There are many pieces to a voting system; I’ll concentrate on the major ones: the voting machines, the registration system, electronic poll books, and vote-tallying software. Also note that many of these pieces can be attacked indirectly, via a supply chain attack on the vendors.
There’s another point to consider: what are the attacker’s goals? Some will want to change vote totals; others will be content with causing enough obvious errors that no one believes the results—and that can result in chaos.
The actual voting machines get lots of attention. That’s partly a hangover from the 2000 Bush–Gore election, where myriad technological problems in Florida’s voting system (e.g., the butterfly ballot in Palm Beach County and the hanging chads on the punch card voting machines) arguably cost Gore the state and hence the presidential election.
And purely computerized (DRE—Direct Recording Electronic) voting machines are indeed problematic. They make mistakes. If there’s ever a real problem, there’s nothing to recount. It’s crystal-clear to virtually every computer scientist who has studied the issue that DRE machines are a bad idea. But: if you want to change the results of a nation-wide election or set of elections in the U.S., going after DRE machines is probably the wrong idea. Why not? Because it’s too expensive.
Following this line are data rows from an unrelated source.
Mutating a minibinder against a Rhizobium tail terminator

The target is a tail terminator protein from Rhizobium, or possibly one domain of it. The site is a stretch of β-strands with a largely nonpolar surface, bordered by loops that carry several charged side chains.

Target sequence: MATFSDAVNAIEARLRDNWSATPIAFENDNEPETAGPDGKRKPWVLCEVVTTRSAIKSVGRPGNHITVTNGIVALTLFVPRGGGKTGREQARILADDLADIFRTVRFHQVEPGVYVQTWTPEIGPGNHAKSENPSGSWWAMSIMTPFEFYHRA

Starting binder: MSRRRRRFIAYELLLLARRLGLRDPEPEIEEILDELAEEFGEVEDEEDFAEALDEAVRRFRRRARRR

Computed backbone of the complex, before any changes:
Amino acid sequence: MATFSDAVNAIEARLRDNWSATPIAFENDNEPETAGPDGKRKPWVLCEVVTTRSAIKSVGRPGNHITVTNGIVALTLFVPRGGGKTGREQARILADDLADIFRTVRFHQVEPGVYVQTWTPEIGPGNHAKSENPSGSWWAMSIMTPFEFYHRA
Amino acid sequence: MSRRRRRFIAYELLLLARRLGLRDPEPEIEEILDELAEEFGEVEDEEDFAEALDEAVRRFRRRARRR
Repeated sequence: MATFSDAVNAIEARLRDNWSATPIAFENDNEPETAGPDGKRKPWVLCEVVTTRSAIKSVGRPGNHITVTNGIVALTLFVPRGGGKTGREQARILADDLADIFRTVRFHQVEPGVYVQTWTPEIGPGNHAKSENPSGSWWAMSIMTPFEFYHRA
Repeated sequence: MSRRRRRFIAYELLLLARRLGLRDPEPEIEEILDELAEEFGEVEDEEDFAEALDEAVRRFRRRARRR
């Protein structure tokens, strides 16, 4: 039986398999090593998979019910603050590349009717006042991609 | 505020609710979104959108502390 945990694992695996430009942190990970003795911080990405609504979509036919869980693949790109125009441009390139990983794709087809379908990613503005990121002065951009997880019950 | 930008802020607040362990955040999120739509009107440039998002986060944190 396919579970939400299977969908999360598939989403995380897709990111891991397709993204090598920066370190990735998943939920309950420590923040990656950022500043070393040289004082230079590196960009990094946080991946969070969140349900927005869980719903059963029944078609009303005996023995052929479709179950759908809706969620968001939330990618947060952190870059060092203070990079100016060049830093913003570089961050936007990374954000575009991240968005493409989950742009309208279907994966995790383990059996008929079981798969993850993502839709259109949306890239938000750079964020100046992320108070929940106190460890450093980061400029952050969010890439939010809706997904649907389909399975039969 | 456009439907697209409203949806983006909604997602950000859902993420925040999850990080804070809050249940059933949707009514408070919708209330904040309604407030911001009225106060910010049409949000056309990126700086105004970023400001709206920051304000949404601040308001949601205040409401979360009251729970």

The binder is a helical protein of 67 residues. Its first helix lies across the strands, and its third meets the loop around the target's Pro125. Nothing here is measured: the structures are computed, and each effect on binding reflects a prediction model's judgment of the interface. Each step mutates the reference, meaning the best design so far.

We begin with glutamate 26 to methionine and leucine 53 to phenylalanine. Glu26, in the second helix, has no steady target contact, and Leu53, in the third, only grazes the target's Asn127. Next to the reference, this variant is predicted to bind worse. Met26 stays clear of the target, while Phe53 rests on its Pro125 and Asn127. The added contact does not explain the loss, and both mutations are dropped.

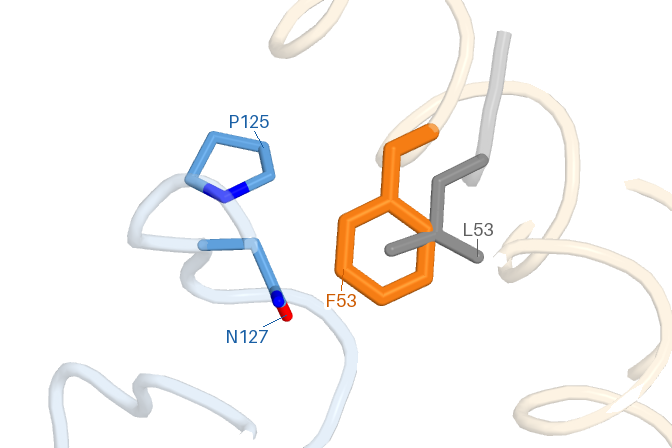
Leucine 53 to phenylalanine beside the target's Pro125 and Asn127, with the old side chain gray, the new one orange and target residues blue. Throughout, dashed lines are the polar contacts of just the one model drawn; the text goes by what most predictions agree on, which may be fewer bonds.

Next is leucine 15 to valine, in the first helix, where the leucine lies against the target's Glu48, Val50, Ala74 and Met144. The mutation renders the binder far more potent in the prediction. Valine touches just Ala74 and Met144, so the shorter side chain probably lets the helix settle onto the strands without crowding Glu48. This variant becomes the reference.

There are many different election administrations in the U.S.: about 10,000 of them. Yes, sometimes an entire state uses the same type of machine—but each county administers its own machines. Storing the voting machines? Software updates? Done by the county. Progamming the ballot? Done by the county. And if you want to attack them? Yup—you have to go to that county. And voting machines are rarely, if ever, connected to the Internet, which means that you pretty much need physical presence to do anything nasty.
Now, to be sure, if you are at the polling place you may be able to do really nasty things to some voting machines. But it’s not an attack that scales well for the attacker. It may be a good way to attack a local election, but nothing larger. A single Congressional race? Maybe, but let’s do a back-of-the-envelope calculation. The population of the U.S. is about 325,000,000. That means that each election area has about 32,500 people. (Yes, I know it’s very non-uniform. This is a back-of-the-envelope calculation.) There are 435 representatives, so each one has about 747,000 constituents, or about 75 election districts. (Again: back of the envelope.) So: you’d need a physical presence in seven different counties, and maybe many precincts in each county to tamper with the machines there. As I said, it’s not an attack that scales very well. We need to fix our voting machines—after all, think of Florida in 2000—but for an attacker who wants to change the result of a national election, it’s not the best approach.
There’s one big exception: a supply chain attack might be very feasible for a nation-state attacker. There are not many vendors of voting equipment; inserting malware in just a few places could work very well. But there’s a silver lining in that cloud: because there are many fewer places to defend than 50 states or 10,000 districts, defense is much less expensive and hence more possible—if we take the problem seriously.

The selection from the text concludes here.